I would recommend working overseas to anyone who might be interested. Knowing that I've managed to qualify, and work, as a lawyer in a foreign jurisdiction gives me confidence that I can take on challenges I otherwise might have shied away from. 

Working in a different jurisdiction has honed my high-level litigation skills. Although civil litigation follows the same basic format, the procedural differences, and the subtle cultural differences, have caused me to step back and carefully consider strategic options at every stage. Working overseas has also given me opportunities that I would not have had in Australia. Public interest litigation is a more established field in the United States, with a larger community of lawyers working in the area, and more extremely experienced lawyers to learn from. 

After graduating from Melbourne Law School you moved to California. What strategies did you use to help find employment there?

I didn't properly appreciate all the networks I had in Australia – all the people I went through law school with, and lawyers I worked with or opposite – until they were all gone!

Ultimately, I asked an American professor whose unit I had taken while studying at Melbourne Law School, Professor Richard Revesz, if he could introduce me to anyone. Not only did he do that, he offered me a position as a research assistant! 

On his advice, I also asked Melbourne University if they knew of any law graduates in California that might be willing to meet for a coffee. Graduates were really willing to go out of their way to make time to talk. I had many “informational interviews.” My goal for each one was just to be given one more contact, someone else to have coffee with. That took a lot of the pressure off me, and I think it’s something people feel they can easily give you.

Clare Lakewood in San Francisco

What advice would you give to law students who aspire to work in public interest law, either in Australia or internationally? For example, when you were a student what do you wish someone had told you?

That jobs in public interest law exist! I very nearly didn't become a lawyer at all, because I didn't feel that commercial law or community legal services was for me, and I didn't know what else was out there.

Don't undervalue other legal experience you might have. I didn't actually graduate thinking public interest environmental law was an area in which I'd practice. I worked for the State Solicitor's Office in Western Australia until I moved overseas, and really enjoyed that. Although there was limited subject-matter overlap with my current work, the time in the courtroom I got as a government lawyer was of interest to the Center.

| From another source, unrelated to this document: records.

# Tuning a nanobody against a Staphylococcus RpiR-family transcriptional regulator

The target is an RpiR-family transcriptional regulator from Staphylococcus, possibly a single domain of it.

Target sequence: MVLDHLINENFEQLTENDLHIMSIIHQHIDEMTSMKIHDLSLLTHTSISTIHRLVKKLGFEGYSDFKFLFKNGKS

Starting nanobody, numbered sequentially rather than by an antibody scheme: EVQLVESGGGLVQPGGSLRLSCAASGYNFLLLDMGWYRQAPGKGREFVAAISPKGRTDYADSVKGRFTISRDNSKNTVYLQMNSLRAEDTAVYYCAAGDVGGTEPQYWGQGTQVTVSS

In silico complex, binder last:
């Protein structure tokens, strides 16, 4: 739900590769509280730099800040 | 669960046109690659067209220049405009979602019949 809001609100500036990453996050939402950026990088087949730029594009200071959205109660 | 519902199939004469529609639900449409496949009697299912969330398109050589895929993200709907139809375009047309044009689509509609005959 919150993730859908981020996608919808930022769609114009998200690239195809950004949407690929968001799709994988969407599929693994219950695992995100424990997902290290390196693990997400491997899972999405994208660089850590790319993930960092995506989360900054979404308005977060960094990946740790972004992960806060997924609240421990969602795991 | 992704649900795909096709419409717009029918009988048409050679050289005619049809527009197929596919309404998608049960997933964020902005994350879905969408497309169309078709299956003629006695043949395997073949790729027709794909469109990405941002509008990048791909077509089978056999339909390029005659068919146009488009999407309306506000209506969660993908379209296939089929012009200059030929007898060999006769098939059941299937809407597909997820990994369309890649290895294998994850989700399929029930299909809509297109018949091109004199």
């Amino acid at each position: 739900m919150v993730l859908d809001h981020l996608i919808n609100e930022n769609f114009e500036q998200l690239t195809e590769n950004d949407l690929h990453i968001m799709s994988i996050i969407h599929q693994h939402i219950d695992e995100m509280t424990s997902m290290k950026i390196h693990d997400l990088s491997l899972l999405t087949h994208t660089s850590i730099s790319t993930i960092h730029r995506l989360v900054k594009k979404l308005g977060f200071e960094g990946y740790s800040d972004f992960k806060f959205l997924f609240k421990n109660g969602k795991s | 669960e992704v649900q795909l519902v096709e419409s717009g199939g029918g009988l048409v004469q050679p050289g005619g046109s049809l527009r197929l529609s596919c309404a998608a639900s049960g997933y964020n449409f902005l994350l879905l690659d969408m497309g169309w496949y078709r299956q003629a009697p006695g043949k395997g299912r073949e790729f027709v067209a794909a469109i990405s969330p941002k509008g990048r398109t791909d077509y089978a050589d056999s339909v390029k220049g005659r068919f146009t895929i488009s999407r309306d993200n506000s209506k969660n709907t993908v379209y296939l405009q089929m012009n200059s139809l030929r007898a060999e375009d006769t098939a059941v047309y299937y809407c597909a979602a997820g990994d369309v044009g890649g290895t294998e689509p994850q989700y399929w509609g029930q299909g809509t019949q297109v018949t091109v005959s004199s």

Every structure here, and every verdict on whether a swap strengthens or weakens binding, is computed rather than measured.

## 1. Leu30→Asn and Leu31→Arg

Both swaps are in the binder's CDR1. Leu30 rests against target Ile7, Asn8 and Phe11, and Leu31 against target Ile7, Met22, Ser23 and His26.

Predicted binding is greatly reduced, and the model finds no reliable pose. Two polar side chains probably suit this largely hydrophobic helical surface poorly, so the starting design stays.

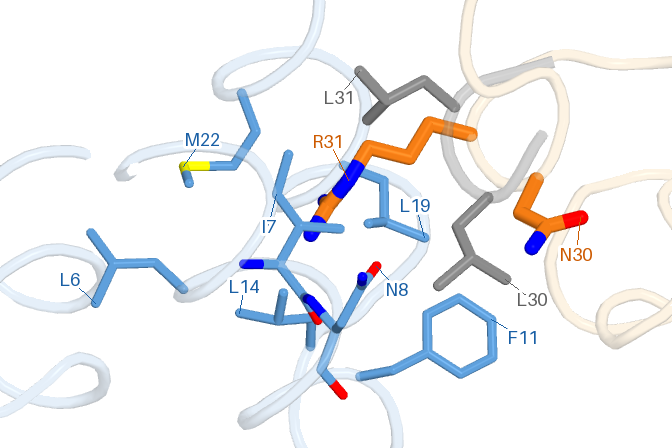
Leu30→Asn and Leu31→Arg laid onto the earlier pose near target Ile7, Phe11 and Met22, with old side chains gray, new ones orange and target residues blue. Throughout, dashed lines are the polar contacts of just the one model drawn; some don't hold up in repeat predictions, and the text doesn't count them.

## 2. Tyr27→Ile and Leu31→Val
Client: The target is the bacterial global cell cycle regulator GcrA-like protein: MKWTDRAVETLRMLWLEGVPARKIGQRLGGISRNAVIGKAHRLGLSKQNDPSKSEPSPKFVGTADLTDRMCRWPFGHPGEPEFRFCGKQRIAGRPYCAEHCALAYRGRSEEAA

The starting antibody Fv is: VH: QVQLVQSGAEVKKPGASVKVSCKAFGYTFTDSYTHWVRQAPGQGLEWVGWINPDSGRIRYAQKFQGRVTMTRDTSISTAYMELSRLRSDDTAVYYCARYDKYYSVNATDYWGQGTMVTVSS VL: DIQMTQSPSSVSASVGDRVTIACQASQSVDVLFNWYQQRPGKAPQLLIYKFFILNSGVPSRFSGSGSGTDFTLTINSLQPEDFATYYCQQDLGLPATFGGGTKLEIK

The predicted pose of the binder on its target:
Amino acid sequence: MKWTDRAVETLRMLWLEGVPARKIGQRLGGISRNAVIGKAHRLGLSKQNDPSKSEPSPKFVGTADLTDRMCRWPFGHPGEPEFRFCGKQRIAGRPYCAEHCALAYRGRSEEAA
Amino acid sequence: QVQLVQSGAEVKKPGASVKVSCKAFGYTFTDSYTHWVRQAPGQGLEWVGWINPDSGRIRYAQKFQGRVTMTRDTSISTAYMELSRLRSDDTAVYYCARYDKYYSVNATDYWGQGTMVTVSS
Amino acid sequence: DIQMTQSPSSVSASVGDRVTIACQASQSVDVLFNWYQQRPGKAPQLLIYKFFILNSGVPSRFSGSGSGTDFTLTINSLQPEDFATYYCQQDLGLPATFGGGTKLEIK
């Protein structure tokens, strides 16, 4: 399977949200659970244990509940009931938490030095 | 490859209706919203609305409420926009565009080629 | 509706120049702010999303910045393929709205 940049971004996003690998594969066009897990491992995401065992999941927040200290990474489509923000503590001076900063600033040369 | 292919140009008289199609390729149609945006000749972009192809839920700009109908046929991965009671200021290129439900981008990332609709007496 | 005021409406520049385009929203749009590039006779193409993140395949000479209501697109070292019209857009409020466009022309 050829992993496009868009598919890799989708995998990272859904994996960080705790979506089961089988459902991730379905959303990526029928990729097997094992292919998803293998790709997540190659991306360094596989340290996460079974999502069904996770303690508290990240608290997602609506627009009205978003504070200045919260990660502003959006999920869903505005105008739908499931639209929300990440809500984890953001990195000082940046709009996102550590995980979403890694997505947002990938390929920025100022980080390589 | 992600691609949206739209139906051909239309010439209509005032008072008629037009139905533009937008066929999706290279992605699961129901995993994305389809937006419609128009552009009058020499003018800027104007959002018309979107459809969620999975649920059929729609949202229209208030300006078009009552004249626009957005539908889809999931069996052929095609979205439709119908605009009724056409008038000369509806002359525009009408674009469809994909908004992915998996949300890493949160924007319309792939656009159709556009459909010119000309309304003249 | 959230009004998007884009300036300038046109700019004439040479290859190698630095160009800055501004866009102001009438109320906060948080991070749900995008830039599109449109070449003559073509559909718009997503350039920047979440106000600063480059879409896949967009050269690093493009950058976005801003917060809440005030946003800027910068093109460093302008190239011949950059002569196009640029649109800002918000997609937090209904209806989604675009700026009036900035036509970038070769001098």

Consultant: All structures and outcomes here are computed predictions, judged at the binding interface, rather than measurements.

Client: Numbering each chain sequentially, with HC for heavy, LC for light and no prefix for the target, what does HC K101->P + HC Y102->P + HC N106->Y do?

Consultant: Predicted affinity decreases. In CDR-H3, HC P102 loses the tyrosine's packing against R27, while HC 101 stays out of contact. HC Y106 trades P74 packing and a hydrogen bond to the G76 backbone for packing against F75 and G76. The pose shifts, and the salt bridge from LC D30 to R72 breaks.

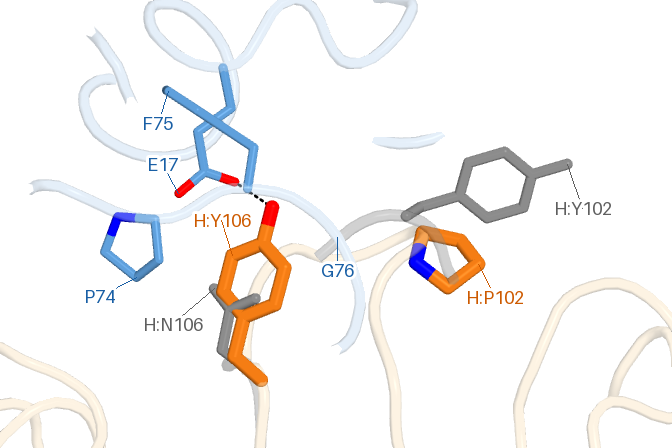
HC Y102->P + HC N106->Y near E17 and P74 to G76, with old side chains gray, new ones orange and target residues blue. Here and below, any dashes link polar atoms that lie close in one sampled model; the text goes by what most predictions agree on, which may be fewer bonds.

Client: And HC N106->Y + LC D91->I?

Don't be too shy to reach out to people. I was amazed by how generous people were with their time and their willingness to make introductions.

If you know that there is another country in which you want to work, take as many relevant units as you can with lecturers from that country. They'll form part of your network there.

How did your LLM from Melbourne Law School impact your career?

I wouldn't have my current job without my LLM from Melbourne Law School! The last unit I took was on US environmental law that was taught by Professor Revesz, the Dean Emeritus at New York University School of Law. He offered me my first job in the United States, working as his research associate. I'm confident that this position, and his reference, was a significant factor in convincing my organisation that I could do the job.

What’s next for you?

Ultimately my goal is to bring back to Australia what I've learned about public interest environmental work in the United States. Australia has one of the world's major biodiversity hotspots, and incredibly unique and special ecosystems. But it is going to be one of the countries most impacted by climate change, and is far behind the United States in dealing with environmental justice issues.

There are cultural and institutional factors that make public interest environmental litigation more challenging in Australia, but we are going to need every tool in the toolbox to try and protect the environment and the health of our communities.